**Exercise objective**
Any images in the material are to be dropped while every line is retyped exactly.

**Data to use**
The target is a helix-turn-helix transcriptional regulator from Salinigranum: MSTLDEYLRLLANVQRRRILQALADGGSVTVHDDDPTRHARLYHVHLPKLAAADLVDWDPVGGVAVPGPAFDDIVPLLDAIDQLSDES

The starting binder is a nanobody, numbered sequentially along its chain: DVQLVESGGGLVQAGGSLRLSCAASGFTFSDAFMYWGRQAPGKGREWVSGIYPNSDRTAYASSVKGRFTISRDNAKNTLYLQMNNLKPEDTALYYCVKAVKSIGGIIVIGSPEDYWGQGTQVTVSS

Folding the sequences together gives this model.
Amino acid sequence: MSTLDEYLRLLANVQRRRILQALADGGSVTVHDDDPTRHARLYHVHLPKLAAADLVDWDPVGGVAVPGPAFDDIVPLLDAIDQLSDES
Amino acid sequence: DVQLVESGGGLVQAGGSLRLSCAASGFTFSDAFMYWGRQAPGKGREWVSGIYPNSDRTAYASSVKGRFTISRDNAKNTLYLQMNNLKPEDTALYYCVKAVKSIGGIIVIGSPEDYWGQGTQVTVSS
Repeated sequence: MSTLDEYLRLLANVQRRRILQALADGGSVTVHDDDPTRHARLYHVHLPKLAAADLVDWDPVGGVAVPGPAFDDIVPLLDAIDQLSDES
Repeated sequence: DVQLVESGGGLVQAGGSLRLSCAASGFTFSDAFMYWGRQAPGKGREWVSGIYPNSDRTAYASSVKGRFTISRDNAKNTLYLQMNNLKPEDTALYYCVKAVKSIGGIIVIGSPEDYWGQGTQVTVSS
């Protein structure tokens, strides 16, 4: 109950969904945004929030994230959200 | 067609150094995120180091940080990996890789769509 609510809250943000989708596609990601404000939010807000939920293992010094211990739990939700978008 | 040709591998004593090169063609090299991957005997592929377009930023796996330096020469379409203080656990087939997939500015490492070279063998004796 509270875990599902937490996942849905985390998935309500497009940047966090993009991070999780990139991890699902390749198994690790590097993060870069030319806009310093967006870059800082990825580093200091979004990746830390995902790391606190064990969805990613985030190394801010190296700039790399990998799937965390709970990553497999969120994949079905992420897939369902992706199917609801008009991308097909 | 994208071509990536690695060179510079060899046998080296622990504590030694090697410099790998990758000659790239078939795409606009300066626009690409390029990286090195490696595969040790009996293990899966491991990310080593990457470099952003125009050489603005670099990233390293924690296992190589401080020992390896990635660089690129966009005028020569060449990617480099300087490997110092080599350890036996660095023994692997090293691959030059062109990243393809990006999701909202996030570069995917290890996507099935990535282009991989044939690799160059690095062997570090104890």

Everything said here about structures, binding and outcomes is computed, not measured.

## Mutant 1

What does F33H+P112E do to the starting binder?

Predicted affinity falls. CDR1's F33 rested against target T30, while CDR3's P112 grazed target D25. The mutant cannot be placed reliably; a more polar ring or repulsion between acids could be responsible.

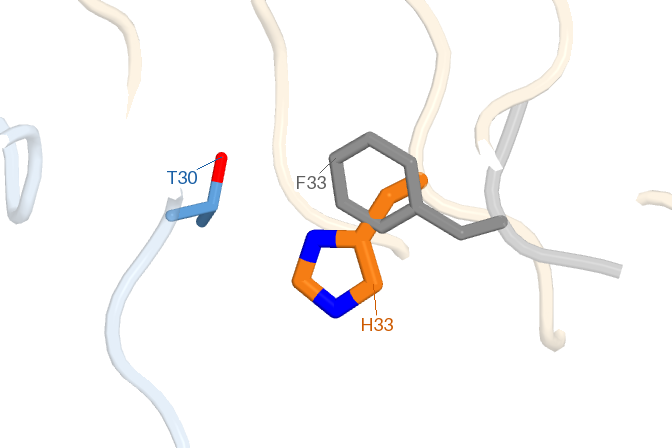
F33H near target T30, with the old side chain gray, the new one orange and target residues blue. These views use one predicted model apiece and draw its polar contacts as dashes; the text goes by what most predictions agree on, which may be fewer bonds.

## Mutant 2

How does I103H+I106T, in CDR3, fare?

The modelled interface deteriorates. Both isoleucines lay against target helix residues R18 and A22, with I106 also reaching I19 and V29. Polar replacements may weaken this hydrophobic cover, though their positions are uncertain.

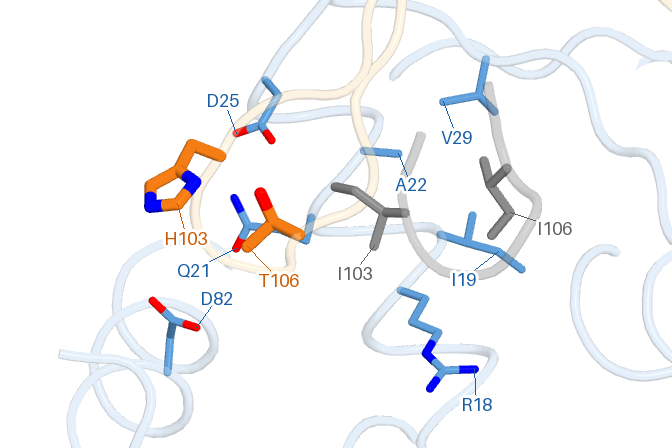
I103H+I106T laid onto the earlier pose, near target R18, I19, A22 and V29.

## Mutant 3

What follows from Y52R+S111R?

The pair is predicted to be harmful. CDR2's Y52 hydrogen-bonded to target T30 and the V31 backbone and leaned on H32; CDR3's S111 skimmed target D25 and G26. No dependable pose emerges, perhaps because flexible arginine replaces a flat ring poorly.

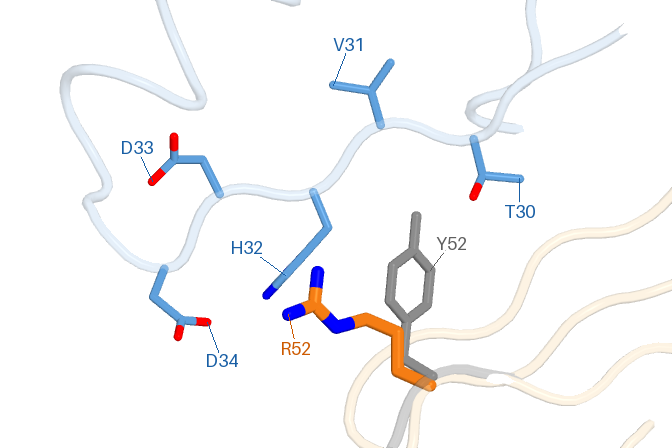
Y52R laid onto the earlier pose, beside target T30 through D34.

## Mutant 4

**Solution**
The target is a helix-turn-helix transcriptional regulator from Salinigranum: MSTLDEYLRLLANVQRRRILQALADGGSVTVHDDDPTRHARLYHVHLPKLAAADLVDWDPVGGVAVPGPAFDDIVPLLDAIDQLSDES

The starting binder is a nanobody, numbered sequentially along its chain: DVQLVESGGGLVQAGGSLRLSCAASGFTFSDAFMYWGRQAPGKGREWVSGIYPNSDRTAYASSVKGRFTISRDNAKNTLYLQMNNLKPEDTALYYCVKAVKSIGGIIVIGSPEDYWGQGTQVTVSS

Folding the sequences together gives this model.
Amino acid sequence: MSTLDEYLRLLANVQRRRILQALADGGSVTVHDDDPTRHARLYHVHLPKLAAADLVDWDPVGGVAVPGPAFDDIVPLLDAIDQLSDES
Amino acid sequence: DVQLVESGGGLVQAGGSLRLSCAASGFTFSDAFMYWGRQAPGKGREWVSGIYPNSDRTAYASSVKGRFTISRDNAKNTLYLQMNNLKPEDTALYYCVKAVKSIGGIIVIGSPEDYWGQGTQVTVSS
Repeated sequence: MSTLDEYLRLLANVQRRRILQALADGGSVTVHDDDPTRHARLYHVHLPKLAAADLVDWDPVGGVAVPGPAFDDIVPLLDAIDQLSDES
Repeated sequence: DVQLVESGGGLVQAGGSLRLSCAASGFTFSDAFMYWGRQAPGKGREWVSGIYPNSDRTAYASSVKGRFTISRDNAKNTLYLQMNNLKPEDTALYYCVKAVKSIGGIIVIGSPEDYWGQGTQVTVSS
């Protein structure tokens, strides 16, 4: 109950969904945004929030994230959200 | 067609150094995120180091940080990996890789769509 609510809250943000989708596609990601404000939010807000939920293992010094211990739990939700978008 | 040709591998004593090169063609090299991957005997592929377009930023796996330096020469379409203080656990087939997939500015490492070279063998004796 509270875990599902937490996942849905985390998935309500497009940047966090993009991070999780990139991890699902390749198994690790590097993060870069030319806009310093967006870059800082990825580093200091979004990746830390995902790391606190064990969805990613985030190394801010190296700039790399990998799937965390709970990553497999969120994949079905992420897939369902992706199917609801008009991308097909 | 994208071509990536690695060179510079060899046998080296622990504590030694090697410099790998990758000659790239078939795409606009300066626009690409390029990286090195490696595969040790009996293990899966491991990310080593990457470099952003125009050489603005670099990233390293924690296992190589401080020992390896990635660089690129966009005028020569060449990617480099300087490997110092080599350890036996660095023994692997090293691959030059062109990243393809990006999701909202996030570069995917290890996507099935990535282009991989044939690799160059690095062997570090104890």

Everything said here about structures, binding and outcomes is computed, not measured.

## Mutant 1

What does F33H+P112E do to the starting binder?

Predicted affinity falls. CDR1's F33 rested against target T30, while CDR3's P112 grazed target D25. The mutant cannot be placed reliably; a more polar ring or repulsion between acids could be responsible.

F33H near target T30, with the old side chain gray, the new one orange and target residues blue. These views use one predicted model apiece and draw its polar contacts as dashes; the text goes by what most predictions agree on, which may be fewer bonds.

## Mutant 2

How does I103H+I106T, in CDR3, fare?

The modelled interface deteriorates. Both isoleucines lay against target helix residues R18 and A22, with I106 also reaching I19 and V29. Polar replacements may weaken this hydrophobic cover, though their positions are uncertain.

I103H+I106T laid onto the earlier pose, near target R18, I19, A22 and V29.

## Mutant 3

What follows from Y52R+S111R?

The pair is predicted to be harmful. CDR2's Y52 hydrogen-bonded to target T30 and the V31 backbone and leaned on H32; CDR3's S111 skimmed target D25 and G26. No dependable pose emerges, perhaps because flexible arginine replaces a flat ring poorly.

Y52R laid onto the earlier pose, beside target T30 through D34.

## Mutant 4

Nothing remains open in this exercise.